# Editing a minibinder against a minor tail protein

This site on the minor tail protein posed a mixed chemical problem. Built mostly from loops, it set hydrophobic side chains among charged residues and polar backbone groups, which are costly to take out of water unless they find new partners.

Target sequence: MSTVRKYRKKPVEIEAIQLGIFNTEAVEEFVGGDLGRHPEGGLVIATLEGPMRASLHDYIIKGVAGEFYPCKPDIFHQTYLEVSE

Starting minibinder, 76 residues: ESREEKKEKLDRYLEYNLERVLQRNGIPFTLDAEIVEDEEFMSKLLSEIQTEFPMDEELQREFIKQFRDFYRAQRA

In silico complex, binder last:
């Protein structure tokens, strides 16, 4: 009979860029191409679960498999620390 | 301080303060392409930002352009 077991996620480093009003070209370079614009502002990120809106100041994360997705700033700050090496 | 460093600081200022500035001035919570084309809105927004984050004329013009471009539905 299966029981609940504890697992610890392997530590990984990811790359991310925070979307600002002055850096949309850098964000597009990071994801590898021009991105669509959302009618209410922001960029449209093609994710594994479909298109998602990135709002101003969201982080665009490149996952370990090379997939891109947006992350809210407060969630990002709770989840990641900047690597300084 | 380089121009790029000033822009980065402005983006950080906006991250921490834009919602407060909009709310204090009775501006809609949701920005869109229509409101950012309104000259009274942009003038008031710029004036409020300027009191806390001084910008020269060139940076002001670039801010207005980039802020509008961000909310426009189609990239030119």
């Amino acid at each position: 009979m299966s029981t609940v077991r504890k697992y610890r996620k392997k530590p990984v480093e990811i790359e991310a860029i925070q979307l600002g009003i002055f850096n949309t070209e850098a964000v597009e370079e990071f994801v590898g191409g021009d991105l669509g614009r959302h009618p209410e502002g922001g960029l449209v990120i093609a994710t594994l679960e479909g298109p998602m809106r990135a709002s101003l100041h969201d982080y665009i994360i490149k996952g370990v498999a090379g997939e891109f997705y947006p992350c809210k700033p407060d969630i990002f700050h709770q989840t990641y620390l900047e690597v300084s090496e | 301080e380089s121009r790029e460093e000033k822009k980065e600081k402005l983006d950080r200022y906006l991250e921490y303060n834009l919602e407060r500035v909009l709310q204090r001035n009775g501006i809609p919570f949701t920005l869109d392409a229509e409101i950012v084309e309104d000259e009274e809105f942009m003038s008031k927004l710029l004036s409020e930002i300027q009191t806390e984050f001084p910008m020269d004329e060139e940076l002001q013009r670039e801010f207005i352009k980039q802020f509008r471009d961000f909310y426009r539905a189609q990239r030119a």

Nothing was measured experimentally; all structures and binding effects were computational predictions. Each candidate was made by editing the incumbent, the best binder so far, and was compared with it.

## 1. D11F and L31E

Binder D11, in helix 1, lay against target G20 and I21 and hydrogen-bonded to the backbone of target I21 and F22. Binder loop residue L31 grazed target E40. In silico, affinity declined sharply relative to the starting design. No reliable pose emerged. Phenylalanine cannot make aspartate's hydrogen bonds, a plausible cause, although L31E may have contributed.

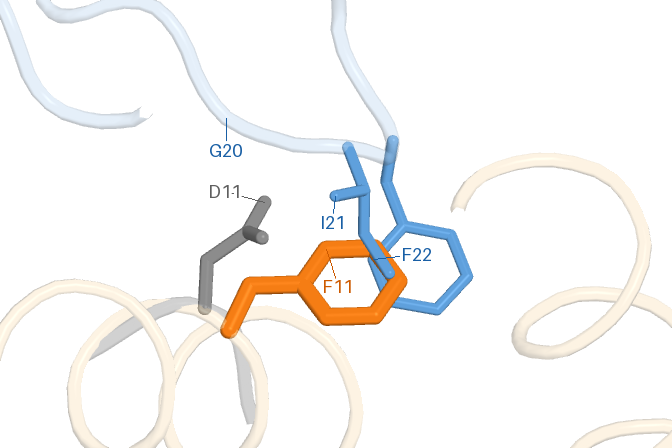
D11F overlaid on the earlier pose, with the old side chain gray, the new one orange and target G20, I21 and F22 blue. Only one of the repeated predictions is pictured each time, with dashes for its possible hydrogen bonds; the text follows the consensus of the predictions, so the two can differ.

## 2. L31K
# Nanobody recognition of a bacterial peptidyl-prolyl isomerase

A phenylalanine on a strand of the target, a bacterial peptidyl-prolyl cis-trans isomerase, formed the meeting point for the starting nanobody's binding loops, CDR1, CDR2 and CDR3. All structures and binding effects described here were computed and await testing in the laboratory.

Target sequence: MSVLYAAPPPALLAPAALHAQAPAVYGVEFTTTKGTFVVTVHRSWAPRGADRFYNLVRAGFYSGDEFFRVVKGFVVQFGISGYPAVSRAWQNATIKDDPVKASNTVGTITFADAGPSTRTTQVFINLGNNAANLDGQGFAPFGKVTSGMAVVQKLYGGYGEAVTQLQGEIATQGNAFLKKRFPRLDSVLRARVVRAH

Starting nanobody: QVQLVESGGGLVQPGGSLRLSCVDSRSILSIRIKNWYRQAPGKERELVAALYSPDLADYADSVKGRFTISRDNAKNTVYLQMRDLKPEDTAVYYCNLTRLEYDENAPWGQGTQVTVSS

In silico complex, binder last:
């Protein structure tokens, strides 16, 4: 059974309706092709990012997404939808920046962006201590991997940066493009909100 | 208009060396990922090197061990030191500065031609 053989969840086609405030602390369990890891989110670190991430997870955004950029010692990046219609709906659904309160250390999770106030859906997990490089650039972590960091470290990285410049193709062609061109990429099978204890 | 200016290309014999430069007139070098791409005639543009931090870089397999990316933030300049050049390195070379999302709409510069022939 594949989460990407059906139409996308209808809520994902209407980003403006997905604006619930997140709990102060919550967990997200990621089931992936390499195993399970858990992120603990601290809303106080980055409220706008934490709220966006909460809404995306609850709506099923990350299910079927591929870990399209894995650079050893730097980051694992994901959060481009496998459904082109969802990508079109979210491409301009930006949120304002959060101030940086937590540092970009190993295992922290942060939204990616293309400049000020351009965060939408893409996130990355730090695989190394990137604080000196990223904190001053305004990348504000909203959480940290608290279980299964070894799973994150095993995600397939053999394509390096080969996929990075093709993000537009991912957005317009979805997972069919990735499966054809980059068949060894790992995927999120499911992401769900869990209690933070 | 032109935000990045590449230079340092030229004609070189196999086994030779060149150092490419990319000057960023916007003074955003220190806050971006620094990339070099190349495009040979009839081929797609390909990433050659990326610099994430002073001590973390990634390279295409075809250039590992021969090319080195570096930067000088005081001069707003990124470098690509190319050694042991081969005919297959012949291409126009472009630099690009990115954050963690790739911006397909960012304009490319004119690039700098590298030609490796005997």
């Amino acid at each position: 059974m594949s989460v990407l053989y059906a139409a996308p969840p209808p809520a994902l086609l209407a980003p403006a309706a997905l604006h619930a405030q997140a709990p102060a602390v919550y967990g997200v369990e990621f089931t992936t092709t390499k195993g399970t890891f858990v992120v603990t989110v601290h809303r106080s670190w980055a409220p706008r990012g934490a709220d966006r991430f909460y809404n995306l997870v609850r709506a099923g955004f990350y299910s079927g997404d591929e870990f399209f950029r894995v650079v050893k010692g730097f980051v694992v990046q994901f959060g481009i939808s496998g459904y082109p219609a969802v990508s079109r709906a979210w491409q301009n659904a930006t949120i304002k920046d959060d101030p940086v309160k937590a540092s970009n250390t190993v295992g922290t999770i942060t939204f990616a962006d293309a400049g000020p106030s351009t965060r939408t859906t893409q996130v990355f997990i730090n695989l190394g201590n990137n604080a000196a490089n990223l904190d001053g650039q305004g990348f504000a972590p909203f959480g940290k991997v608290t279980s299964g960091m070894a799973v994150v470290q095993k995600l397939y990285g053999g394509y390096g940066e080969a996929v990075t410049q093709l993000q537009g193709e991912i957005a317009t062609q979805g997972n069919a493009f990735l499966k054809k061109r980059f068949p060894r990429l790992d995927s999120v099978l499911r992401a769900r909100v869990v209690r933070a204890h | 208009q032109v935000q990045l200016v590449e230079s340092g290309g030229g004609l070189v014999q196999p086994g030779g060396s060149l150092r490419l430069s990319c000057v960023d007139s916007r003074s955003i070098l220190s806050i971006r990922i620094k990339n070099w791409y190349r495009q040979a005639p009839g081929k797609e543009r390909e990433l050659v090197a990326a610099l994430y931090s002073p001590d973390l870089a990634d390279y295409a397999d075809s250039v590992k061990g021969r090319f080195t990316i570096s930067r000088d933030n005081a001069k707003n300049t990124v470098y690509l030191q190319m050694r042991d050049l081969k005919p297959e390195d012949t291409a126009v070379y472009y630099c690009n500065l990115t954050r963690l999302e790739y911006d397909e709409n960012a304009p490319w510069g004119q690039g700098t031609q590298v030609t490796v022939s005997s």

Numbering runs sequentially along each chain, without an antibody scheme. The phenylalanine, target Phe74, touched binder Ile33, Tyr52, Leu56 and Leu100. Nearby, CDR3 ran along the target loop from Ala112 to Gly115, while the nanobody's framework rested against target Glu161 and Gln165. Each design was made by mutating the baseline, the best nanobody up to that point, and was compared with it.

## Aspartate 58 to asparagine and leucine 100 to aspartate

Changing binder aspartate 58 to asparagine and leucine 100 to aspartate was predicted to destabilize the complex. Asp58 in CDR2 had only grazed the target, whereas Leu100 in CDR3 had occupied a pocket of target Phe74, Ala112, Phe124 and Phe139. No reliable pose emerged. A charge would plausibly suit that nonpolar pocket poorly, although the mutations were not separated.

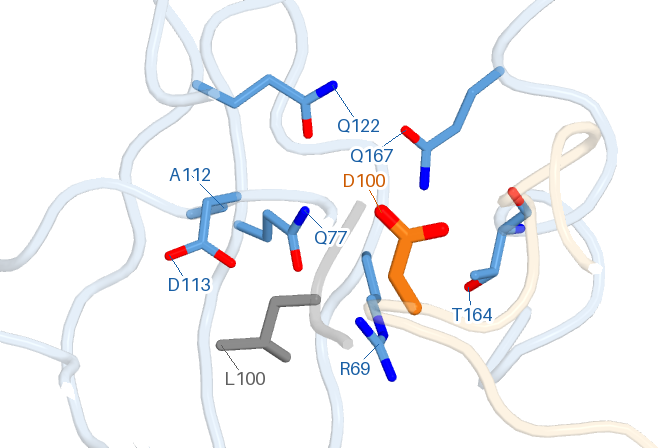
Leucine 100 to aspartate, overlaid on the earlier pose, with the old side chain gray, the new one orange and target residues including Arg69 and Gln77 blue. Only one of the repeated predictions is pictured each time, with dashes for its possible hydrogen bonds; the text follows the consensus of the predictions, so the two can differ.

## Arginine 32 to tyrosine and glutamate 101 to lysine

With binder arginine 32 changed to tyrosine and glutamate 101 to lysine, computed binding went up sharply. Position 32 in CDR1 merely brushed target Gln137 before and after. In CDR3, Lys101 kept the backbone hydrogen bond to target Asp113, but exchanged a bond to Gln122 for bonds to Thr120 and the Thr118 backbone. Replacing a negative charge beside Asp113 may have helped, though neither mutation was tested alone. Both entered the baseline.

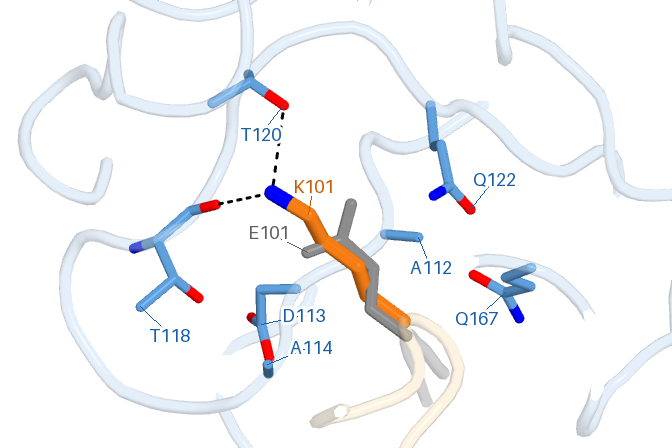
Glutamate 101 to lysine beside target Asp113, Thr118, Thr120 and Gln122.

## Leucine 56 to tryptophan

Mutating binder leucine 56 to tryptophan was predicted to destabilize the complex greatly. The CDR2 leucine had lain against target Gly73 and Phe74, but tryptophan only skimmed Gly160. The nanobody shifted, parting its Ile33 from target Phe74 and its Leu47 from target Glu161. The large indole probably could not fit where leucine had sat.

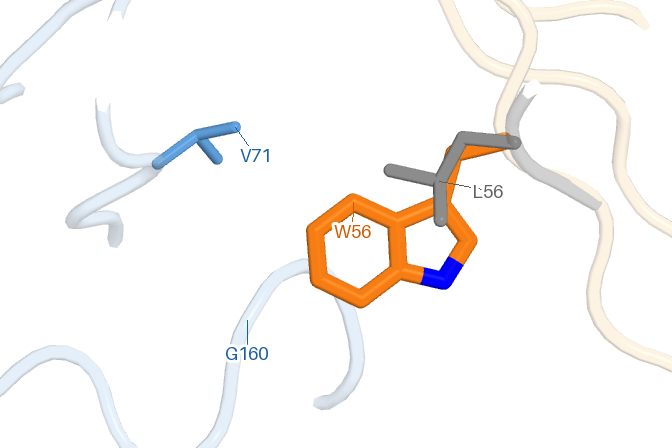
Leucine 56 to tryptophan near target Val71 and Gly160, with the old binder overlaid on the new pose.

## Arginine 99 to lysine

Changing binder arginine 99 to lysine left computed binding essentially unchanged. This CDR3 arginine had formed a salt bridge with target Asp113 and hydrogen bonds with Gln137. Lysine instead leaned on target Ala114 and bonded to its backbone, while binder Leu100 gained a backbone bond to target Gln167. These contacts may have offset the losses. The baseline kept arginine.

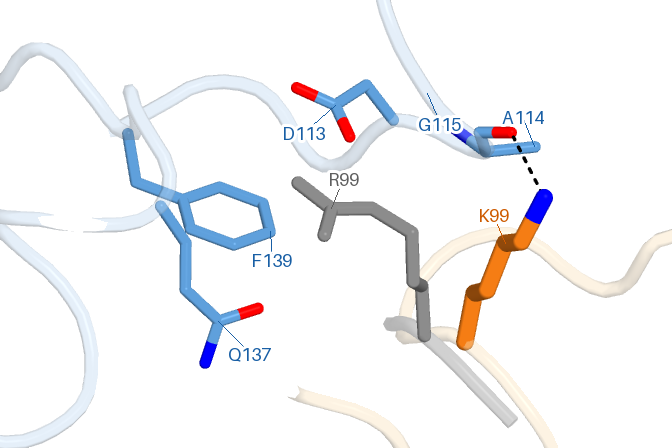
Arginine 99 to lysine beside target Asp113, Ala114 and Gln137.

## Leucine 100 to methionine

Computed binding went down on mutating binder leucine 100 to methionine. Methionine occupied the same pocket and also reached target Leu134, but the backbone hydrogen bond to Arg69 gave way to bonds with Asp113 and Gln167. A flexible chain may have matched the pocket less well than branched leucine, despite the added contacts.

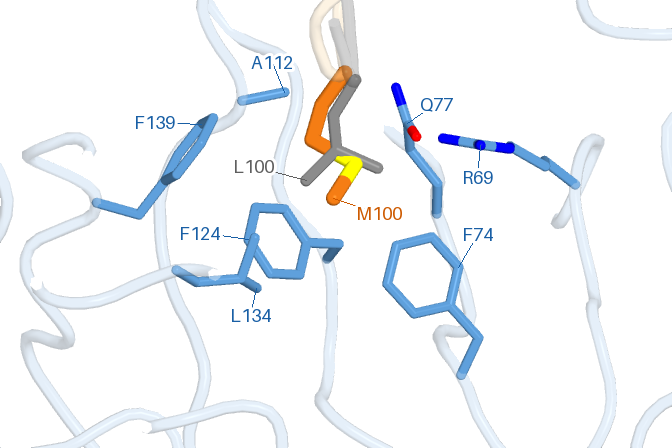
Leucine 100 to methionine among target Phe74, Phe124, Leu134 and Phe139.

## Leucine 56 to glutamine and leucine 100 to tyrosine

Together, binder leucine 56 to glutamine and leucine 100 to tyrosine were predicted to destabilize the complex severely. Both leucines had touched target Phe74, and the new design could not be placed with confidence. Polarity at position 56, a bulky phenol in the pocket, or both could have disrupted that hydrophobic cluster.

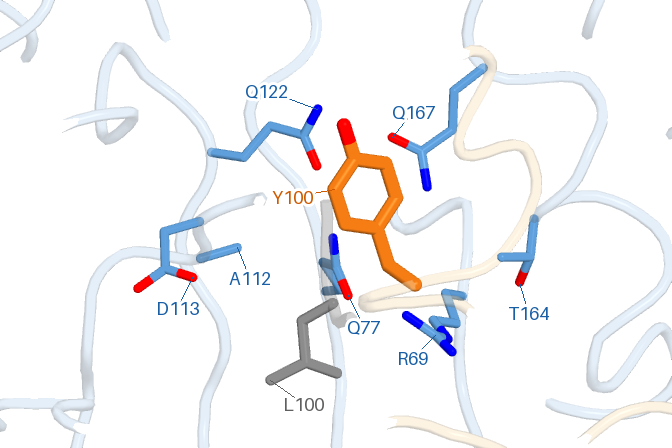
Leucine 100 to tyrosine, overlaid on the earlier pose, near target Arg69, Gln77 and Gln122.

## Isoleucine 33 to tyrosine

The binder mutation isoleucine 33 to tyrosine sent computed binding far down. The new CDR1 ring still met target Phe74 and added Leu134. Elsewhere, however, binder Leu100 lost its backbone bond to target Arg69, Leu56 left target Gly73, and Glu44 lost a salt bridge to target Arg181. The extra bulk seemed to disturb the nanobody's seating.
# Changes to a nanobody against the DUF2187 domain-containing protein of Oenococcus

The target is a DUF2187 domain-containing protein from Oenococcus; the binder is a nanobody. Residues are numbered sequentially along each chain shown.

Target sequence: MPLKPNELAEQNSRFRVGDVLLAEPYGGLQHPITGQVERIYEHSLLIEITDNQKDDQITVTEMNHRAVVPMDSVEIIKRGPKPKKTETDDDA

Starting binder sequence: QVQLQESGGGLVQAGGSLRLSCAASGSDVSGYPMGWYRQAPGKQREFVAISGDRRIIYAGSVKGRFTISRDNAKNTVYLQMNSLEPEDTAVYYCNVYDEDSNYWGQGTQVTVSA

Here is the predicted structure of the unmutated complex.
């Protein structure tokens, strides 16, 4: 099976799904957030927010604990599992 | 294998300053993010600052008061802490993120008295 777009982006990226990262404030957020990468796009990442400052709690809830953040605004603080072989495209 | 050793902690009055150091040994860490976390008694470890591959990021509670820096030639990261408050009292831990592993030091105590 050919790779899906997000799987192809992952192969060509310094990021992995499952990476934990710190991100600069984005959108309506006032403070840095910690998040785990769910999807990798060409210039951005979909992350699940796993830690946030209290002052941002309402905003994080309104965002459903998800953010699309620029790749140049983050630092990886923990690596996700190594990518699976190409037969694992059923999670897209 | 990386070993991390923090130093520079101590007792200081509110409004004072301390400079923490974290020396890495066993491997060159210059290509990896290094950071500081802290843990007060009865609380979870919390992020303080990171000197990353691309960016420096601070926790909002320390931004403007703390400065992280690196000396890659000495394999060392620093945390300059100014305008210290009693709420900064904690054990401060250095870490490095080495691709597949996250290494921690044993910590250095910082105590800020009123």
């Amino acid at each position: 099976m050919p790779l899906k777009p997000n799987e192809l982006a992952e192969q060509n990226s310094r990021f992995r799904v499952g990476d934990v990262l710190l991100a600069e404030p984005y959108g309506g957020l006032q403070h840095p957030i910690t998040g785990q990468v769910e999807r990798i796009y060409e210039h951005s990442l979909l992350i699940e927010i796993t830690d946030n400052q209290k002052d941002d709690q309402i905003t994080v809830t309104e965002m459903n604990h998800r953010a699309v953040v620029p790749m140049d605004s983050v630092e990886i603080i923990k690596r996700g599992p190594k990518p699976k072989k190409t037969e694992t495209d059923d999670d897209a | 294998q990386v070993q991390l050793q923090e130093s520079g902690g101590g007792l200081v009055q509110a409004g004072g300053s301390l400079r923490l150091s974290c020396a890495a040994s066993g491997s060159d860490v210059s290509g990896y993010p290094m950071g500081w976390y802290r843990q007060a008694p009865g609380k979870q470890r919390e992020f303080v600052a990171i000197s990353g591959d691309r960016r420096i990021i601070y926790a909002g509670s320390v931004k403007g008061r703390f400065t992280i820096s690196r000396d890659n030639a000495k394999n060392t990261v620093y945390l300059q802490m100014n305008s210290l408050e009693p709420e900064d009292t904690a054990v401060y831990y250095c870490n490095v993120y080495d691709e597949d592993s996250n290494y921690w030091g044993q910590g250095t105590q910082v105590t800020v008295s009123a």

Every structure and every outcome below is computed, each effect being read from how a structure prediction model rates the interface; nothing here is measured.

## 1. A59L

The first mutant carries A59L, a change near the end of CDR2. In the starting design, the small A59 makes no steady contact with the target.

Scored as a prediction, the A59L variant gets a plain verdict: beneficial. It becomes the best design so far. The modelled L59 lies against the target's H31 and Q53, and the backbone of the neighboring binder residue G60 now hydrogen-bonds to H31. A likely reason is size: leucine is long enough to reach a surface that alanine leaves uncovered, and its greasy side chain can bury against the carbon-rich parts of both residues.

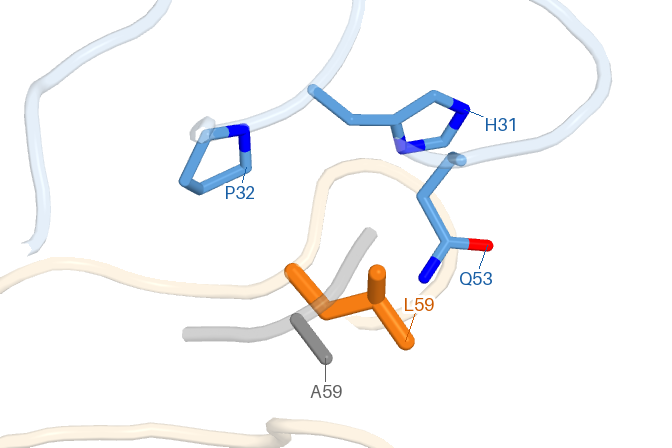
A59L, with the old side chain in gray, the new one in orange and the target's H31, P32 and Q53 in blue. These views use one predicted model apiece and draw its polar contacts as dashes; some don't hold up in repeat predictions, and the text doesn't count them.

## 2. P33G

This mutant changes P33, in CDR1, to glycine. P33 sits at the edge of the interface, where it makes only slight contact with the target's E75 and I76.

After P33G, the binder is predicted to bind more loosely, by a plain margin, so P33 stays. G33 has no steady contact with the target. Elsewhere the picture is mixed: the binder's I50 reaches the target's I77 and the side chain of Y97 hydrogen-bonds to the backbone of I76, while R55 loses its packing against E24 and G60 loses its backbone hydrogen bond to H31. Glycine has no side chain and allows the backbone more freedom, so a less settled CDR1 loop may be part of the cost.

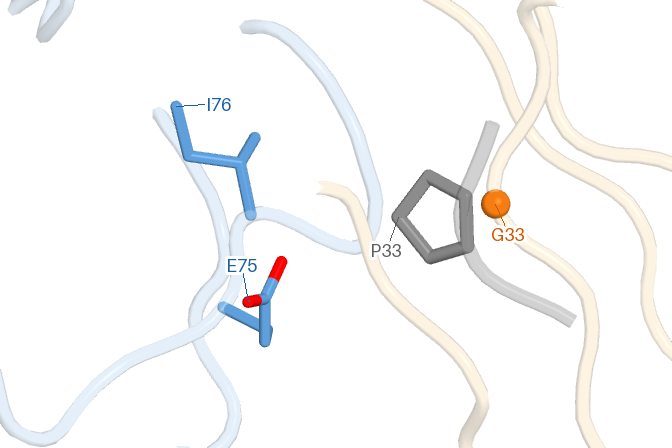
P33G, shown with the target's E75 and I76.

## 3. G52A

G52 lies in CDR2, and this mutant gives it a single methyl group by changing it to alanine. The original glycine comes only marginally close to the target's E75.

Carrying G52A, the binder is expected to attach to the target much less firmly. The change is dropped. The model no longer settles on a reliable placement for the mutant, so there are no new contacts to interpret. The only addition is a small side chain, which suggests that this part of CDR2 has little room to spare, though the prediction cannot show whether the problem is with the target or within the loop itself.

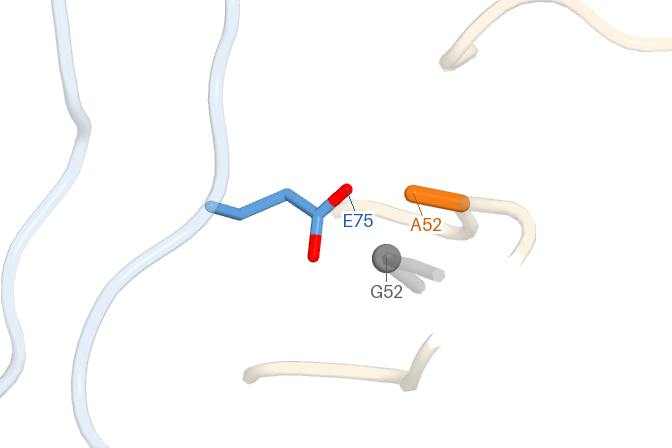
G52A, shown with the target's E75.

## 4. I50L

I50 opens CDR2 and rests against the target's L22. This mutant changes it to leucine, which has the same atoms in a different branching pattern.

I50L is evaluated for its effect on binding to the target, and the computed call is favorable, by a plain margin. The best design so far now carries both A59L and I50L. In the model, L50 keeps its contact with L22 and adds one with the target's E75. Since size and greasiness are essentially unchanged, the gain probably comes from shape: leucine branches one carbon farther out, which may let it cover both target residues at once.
========================
Return each line of the listing that holds the word "essentially".

Changing binder arginine 99 to lysine left computed binding essentially unchanged. This CDR3 arginine had formed a salt bridge with target Asp113 and hydrogen bonds with Gln137. Lysine instead leaned on target Ala114 and bonded to its backbone, while binder Leu100 gained a backbone bond to target Gln167. These contacts may have offset the losses. The baseline kept arginine.
I50L is evaluated for its effect on binding to the target, and the computed call is favorable, by a plain margin. The best design so far now carries both A59L and I50L. In the model, L50 keeps its contact with L22 and adds one with the target's E75. Since size and greasiness are essentially unchanged, the gain probably comes from shape: leucine branches one carbon farther out, which may let it cover both target residues at once.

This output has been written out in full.